───── PROVIDED RECORDS ─────

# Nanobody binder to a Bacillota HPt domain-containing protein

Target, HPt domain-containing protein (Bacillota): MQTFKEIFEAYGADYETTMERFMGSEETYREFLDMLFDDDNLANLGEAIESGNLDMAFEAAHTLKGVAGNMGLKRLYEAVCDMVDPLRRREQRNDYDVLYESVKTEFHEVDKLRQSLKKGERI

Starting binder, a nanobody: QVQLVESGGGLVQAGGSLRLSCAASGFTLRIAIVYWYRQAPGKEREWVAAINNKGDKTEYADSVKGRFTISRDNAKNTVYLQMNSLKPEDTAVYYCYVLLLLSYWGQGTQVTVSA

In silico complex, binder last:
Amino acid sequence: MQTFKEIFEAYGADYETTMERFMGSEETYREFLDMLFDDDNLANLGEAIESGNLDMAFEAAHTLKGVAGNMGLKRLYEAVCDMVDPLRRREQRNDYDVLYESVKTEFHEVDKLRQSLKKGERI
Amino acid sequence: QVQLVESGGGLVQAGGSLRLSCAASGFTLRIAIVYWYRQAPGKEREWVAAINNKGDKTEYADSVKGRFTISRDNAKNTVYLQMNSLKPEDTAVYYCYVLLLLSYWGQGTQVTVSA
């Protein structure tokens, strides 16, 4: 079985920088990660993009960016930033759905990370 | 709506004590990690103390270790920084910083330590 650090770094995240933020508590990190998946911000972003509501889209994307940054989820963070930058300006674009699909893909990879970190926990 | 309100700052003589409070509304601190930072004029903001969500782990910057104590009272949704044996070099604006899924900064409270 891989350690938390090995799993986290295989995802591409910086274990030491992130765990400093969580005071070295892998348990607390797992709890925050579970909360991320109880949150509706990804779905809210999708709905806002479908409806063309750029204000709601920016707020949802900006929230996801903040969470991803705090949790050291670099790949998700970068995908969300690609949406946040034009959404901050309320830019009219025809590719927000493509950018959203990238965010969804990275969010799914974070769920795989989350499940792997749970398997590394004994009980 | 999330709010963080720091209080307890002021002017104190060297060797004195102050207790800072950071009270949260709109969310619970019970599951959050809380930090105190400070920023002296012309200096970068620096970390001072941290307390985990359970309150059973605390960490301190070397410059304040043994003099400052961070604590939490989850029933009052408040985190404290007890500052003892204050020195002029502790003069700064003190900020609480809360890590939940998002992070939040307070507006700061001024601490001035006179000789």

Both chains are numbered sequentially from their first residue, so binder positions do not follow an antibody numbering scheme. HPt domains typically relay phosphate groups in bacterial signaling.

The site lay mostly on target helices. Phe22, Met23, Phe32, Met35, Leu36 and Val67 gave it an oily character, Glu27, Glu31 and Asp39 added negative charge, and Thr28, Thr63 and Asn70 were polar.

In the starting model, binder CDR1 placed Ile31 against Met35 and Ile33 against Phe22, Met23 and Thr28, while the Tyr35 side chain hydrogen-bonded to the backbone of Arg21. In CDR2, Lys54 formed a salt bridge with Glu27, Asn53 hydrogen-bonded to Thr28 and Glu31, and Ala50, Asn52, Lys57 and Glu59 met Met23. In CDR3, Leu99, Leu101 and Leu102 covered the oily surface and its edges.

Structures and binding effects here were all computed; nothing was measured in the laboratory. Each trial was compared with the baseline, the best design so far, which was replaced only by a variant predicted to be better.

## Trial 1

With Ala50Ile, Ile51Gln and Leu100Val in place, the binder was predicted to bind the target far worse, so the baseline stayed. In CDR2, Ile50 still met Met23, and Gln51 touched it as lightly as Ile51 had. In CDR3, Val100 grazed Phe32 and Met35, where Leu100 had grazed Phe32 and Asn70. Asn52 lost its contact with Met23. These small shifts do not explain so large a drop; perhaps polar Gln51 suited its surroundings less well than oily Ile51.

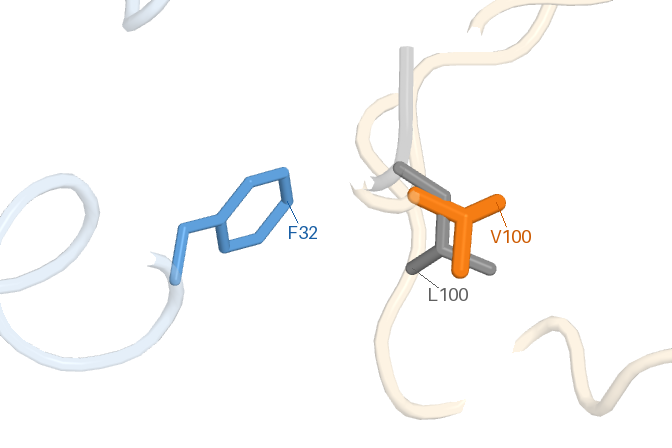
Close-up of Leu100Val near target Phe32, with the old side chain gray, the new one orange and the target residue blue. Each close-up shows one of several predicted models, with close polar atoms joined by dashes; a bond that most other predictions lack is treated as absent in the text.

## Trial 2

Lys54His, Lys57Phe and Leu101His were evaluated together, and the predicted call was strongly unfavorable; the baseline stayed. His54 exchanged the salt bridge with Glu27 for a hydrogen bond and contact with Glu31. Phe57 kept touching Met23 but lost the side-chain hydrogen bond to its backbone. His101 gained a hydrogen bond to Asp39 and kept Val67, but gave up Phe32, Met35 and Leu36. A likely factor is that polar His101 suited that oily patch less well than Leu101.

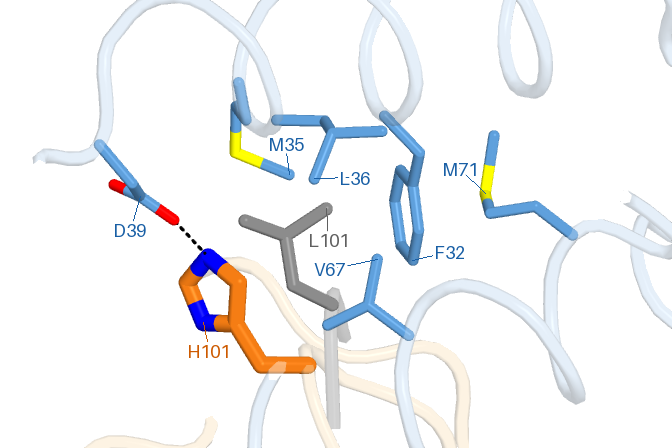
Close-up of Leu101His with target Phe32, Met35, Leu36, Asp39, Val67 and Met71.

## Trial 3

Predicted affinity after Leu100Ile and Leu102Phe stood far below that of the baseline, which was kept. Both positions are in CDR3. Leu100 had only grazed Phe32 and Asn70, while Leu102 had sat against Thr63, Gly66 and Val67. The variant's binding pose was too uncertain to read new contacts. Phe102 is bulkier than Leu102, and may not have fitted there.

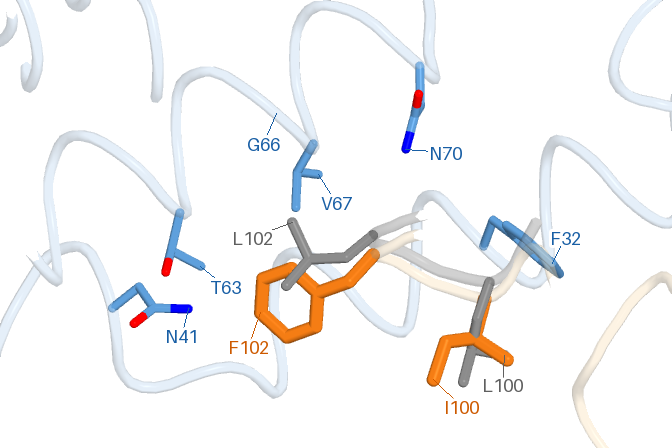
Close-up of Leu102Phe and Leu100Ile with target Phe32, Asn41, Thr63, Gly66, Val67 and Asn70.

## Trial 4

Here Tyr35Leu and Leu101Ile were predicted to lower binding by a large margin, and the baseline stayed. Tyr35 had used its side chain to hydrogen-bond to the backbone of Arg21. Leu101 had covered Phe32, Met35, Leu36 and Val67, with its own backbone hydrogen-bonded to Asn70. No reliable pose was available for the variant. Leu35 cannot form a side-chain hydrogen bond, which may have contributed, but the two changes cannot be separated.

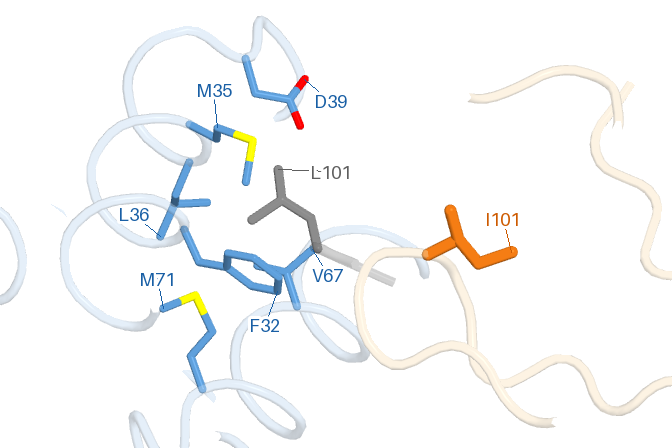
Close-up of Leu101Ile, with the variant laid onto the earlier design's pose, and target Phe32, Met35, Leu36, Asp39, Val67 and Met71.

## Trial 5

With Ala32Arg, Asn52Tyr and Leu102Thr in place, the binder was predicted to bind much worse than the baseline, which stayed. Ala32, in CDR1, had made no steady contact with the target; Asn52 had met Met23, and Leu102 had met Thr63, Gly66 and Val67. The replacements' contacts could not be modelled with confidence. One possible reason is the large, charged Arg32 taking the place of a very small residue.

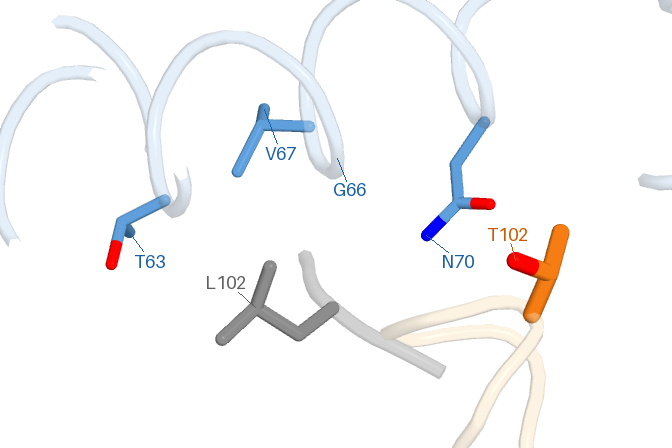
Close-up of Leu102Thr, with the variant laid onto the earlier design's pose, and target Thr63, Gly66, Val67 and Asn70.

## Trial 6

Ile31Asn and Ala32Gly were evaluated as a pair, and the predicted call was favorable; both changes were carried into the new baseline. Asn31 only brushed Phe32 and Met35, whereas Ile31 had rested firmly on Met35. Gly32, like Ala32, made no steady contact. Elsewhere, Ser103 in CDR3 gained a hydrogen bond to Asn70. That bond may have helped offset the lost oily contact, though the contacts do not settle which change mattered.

─────
───── PROVIDED RECORDS ─────

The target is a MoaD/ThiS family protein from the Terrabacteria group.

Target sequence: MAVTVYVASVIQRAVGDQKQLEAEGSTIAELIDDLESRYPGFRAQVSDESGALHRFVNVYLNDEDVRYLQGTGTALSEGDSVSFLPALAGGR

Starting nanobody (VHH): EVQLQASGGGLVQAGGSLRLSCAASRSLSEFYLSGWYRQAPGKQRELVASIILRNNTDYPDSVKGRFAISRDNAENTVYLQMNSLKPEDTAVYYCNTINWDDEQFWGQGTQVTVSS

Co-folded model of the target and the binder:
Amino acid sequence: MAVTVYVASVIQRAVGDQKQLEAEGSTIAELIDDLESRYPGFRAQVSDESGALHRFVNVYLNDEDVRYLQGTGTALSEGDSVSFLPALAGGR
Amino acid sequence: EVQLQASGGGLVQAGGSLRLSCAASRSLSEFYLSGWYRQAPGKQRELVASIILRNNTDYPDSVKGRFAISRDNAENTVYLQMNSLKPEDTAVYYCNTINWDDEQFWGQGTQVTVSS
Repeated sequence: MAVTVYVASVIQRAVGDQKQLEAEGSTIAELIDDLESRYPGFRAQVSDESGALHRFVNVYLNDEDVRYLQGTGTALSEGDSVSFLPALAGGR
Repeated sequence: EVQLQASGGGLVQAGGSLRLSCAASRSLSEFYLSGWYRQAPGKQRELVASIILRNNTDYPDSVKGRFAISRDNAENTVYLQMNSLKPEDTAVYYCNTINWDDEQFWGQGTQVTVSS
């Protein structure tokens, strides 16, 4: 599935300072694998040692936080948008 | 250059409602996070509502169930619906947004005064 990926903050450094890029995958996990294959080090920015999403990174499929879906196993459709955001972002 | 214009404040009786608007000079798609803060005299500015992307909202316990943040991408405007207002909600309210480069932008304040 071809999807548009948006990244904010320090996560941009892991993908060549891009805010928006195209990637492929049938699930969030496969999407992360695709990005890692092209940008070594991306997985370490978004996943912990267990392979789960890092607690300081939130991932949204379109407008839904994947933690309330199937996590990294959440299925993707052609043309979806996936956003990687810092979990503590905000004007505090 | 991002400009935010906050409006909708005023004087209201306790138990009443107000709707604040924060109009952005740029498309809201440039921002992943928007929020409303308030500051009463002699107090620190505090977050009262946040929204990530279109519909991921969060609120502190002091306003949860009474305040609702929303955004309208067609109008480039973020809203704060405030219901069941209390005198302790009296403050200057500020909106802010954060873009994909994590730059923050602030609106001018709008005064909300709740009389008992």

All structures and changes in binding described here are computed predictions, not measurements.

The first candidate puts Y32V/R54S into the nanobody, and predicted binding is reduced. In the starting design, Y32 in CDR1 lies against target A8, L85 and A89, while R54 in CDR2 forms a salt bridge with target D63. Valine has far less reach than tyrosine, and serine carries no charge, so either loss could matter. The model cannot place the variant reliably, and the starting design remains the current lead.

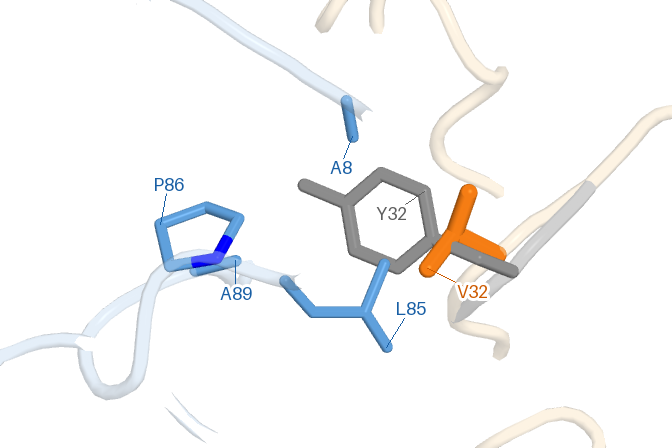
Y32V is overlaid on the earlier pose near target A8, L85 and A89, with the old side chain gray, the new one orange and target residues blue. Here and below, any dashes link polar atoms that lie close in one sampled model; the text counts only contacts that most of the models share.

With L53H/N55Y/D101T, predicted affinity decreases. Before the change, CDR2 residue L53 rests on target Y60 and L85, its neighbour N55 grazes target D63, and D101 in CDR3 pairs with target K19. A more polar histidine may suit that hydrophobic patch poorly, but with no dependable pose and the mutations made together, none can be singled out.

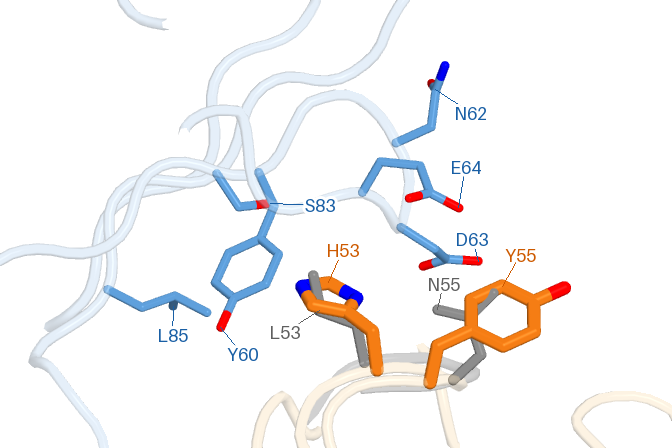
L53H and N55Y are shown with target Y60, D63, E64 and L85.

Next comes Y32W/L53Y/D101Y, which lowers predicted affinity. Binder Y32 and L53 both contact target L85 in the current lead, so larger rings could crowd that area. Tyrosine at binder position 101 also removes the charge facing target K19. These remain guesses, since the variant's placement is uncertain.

─────

* [ASSIGNMENT] For each line above that includes "EVQLQASGGGLVQAGGSLRLSCAASRSLSEFYLSGWYRQAPGKQRELVASIILRNNTDYPDSVKGRFAISRDNAENTVYLQMNSLKPEDTAVYYCNTINWDDEQFWGQGTQVTVSS", make a copy.

* [EXERCISE SOLUTION]
Starting nanobody (VHH): EVQLQASGGGLVQAGGSLRLSCAASRSLSEFYLSGWYRQAPGKQRELVASIILRNNTDYPDSVKGRFAISRDNAENTVYLQMNSLKPEDTAVYYCNTINWDDEQFWGQGTQVTVSS
Amino acid sequence: EVQLQASGGGLVQAGGSLRLSCAASRSLSEFYLSGWYRQAPGKQRELVASIILRNNTDYPDSVKGRFAISRDNAENTVYLQMNSLKPEDTAVYYCNTINWDDEQFWGQGTQVTVSS
Repeated sequence: EVQLQASGGGLVQAGGSLRLSCAASRSLSEFYLSGWYRQAPGKQRELVASIILRNNTDYPDSVKGRFAISRDNAENTVYLQMNSLKPEDTAVYYCNTINWDDEQFWGQGTQVTVSS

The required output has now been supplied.